Procedure Dry column packing: (Refer back to Figure 5) Take a 6 inch micro column and remove the plastic tip of the column. Create a support for the stationary phase (silica gel) by placing a small wad of cotton inside the tip. Make sure that the cotton is not squeezed too tightly. Clamp the column onto a stand and make sure that the column is vertical. Using a small plastic filter funnel add sand to give a thin layer of sand (3-5 mm) above the wad of cotton. Gently tap the column so that the sand will form a flat surface parallel to the bench. Follow this by addition of silica gel until the column is filled to little less then half way. Tap the column again so that the contents of the column will settle and become well packed. Dry column loading: Weigh about 100 mg of unknown mixture (record the exact weight) and transfer the sample into a small conical vial. Add to the vial about 100 mg of silica gel and wet the mixture with 2-3 drops of tBME. Stir the contents of the vial with a spatula until the solvent evaporates and the solid behaves like a dry powder. Transfer the solid mixture into the packed micro column. Cover the colored mixture with an additional layer of sand (~5 mm). Eluting the column: Before you begin the chromatography, obtain a rack of test tubes (8 test tubes, 13x100 mm). You will collect fractions of about 5 ml in each tube. Place the first tube under the column. To begin the chromatography, measure 10 ml of petroleum ether in a graduated cylinder. Using a plastic pipette, carefully add the mobile phase directly to the top of the column without disrupting the top layer of sand. The mobile phase will percolate through the column. Continue adding more mobile phase until the column is almost full. Use air pressure to facilitate the solvent flow through the column, but be sure not to let the level of the mobile phase drop below the upper layer of sand. You will observe an orange band at the top of the silica gel traverse down the column. After the first 5 ml are eluted from the column, switch to a new test tube. Elute the column with the rest of the petroleum ether. At this point, switch to a more polar solvent system (25 ml of 8%tBME/ petroleum ether). Continue eluting the column with this solvent system, changing tube every 5 ml. Once all the tBME/ petroleum ether is used, switch to pure tBME (about 5 ml) until the red band has been collected.

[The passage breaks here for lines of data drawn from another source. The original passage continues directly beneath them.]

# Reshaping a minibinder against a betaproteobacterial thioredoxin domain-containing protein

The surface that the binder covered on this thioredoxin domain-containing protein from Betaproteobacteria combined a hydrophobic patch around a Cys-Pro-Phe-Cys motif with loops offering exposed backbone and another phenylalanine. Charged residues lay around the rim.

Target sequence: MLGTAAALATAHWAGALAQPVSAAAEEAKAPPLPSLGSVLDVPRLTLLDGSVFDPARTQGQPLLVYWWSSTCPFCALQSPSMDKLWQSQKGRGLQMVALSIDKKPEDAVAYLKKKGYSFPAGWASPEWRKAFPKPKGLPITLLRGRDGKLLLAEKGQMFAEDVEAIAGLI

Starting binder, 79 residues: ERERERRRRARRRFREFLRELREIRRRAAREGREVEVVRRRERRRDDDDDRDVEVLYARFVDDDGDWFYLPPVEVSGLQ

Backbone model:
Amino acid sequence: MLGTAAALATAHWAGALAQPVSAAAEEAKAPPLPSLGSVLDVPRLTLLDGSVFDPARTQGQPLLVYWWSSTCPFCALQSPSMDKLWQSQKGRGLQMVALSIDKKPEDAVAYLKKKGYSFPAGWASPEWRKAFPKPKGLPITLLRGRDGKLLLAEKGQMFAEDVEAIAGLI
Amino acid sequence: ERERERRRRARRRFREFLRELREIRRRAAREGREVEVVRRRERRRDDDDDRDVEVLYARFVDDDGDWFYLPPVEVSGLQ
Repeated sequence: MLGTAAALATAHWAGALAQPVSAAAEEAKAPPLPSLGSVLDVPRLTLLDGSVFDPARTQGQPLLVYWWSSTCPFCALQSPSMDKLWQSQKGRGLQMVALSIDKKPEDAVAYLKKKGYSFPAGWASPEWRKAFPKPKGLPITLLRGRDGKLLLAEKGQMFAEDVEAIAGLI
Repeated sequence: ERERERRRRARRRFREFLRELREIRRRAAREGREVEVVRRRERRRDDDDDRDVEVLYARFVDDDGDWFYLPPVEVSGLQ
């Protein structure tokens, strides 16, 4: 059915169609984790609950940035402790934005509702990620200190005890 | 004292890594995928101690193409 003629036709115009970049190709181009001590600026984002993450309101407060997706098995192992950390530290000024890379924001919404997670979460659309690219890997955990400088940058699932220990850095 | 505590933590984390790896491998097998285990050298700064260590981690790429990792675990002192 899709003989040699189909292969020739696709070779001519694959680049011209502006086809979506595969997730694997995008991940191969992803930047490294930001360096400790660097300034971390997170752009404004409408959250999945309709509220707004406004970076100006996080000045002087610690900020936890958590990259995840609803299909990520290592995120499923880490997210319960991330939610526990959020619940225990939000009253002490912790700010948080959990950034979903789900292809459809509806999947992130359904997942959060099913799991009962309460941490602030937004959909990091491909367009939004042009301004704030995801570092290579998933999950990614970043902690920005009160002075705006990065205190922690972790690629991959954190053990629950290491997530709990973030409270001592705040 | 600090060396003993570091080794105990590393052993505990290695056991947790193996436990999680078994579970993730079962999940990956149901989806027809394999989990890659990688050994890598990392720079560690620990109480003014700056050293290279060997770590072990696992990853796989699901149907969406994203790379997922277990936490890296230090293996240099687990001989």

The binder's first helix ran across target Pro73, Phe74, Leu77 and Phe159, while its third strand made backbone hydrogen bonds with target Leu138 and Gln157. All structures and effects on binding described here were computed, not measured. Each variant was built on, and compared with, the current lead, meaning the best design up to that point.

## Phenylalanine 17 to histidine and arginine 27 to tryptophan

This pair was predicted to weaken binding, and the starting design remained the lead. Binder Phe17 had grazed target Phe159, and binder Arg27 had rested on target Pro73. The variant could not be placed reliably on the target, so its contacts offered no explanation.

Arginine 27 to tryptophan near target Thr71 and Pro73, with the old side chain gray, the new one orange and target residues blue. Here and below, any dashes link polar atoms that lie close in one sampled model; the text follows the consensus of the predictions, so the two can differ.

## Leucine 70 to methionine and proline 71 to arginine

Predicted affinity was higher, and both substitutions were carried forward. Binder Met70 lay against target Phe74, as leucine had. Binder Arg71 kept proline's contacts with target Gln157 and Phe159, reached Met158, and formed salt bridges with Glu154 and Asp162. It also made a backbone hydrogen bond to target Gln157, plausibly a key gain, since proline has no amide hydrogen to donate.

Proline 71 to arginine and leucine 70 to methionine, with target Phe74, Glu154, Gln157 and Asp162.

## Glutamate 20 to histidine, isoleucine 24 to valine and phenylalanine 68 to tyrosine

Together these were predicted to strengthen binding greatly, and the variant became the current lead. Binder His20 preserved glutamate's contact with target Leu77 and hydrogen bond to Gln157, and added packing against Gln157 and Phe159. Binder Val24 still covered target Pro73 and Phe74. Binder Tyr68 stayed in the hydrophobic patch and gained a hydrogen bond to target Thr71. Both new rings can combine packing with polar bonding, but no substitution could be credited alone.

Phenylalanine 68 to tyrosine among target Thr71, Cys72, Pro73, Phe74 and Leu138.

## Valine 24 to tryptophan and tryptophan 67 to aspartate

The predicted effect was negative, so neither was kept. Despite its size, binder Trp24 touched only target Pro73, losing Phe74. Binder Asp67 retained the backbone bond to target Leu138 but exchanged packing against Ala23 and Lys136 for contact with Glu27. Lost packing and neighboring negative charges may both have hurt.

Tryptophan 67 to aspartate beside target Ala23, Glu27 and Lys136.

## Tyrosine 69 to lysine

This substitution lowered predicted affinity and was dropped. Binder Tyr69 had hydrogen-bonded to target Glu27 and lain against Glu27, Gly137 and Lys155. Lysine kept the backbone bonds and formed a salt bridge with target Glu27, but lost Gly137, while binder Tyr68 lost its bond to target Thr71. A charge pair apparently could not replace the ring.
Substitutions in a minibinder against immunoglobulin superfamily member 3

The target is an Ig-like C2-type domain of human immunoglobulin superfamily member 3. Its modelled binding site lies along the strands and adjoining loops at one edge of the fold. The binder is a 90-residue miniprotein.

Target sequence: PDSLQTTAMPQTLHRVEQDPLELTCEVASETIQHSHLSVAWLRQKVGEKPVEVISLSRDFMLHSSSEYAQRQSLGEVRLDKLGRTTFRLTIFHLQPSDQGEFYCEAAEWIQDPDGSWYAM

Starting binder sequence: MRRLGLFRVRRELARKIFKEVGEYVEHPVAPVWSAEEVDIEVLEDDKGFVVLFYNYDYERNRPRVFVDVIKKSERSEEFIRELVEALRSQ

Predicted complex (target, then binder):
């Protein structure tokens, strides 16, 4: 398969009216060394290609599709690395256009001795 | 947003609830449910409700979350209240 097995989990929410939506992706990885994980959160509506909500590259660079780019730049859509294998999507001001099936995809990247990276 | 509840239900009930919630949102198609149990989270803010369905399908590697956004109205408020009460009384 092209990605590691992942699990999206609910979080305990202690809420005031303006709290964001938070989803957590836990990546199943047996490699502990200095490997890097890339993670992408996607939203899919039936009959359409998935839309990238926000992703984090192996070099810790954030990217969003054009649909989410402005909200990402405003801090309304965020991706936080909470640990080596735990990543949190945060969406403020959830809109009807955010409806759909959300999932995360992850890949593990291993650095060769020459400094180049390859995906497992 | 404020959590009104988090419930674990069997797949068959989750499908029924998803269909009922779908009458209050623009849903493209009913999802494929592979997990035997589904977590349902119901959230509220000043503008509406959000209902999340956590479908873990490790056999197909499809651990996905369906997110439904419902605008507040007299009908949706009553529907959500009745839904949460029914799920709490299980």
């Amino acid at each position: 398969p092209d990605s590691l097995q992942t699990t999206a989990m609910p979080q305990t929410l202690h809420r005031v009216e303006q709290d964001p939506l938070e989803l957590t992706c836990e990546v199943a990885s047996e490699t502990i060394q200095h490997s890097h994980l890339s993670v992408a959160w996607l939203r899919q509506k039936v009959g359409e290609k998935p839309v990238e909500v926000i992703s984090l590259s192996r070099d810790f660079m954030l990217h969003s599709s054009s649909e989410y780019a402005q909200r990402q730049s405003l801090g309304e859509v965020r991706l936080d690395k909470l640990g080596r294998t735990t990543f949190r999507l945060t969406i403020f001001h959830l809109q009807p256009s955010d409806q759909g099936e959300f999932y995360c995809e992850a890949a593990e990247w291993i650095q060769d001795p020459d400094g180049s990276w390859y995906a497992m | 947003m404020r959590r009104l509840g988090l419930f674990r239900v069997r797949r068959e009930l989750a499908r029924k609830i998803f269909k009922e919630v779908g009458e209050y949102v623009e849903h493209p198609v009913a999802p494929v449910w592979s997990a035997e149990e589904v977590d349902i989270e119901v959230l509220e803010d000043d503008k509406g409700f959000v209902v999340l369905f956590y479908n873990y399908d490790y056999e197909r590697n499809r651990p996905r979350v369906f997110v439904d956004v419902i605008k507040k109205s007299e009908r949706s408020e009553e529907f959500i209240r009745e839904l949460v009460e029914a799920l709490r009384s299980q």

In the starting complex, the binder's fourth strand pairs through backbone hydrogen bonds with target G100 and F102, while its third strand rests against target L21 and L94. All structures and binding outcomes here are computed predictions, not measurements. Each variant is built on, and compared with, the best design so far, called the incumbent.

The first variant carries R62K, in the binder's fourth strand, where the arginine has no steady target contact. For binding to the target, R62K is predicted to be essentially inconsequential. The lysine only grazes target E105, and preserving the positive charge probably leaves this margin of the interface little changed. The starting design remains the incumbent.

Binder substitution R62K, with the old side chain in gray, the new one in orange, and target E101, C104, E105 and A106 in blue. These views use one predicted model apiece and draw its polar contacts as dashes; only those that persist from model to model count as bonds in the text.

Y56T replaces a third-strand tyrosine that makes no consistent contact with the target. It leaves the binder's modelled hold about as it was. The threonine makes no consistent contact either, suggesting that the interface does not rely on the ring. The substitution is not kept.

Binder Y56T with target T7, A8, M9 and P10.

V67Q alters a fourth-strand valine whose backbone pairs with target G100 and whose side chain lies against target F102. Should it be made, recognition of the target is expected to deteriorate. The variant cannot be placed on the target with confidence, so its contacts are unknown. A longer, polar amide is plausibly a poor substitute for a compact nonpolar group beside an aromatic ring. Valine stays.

Using air pressure Fold-back about ½ inch of one end of a latex tube (Figure 8). This will provide a flat end (especially for a worn tube) and resistance to a griping pressure. Connect the other end to an air outlet. Gently open the valve and adjust the airflow. It is better to start with low flow and gradually increasing it, then to have an excessive pressure. Hold the folded end between your fingers and establish a contact between the tube and the top of the column. Don’t try to attach the tube, just secure a tight contact. This will result in enhanced flow of solvent. Pull back the tube when the solvents get about ¾ of an inch above the sand level. Be careful not to dry the column. Your TA will demonstrate the method.

Figure 8. Applying air pressure to a microcolumn.

Caution! Never attach the tube to the column. This can result in over pressure and burst shattering of the glass.

TLC analysis the fractions and product isolation: Obtain silica gel TLC plates and analyze the individual fractions to determine the extent of separation using a TLC solvent system 15% tBME /85% petroleum ether. Transfer the appropriate fractions to a pre-weighed small Erlenmeyer flask with boiling chips and gently evaporate the contents of the flask using a sand bath (60 °C). Weigh the compounds and measure their melting point. Report the mass and percent of each compound relative to the amount of the mixture along with respective melting points Questions:

1. Why is tBME more polar then petroleum ether? 2. Why evaporate at 60 °C, why not carry out the evaporation more quickly by heating the solvent to 100 °C?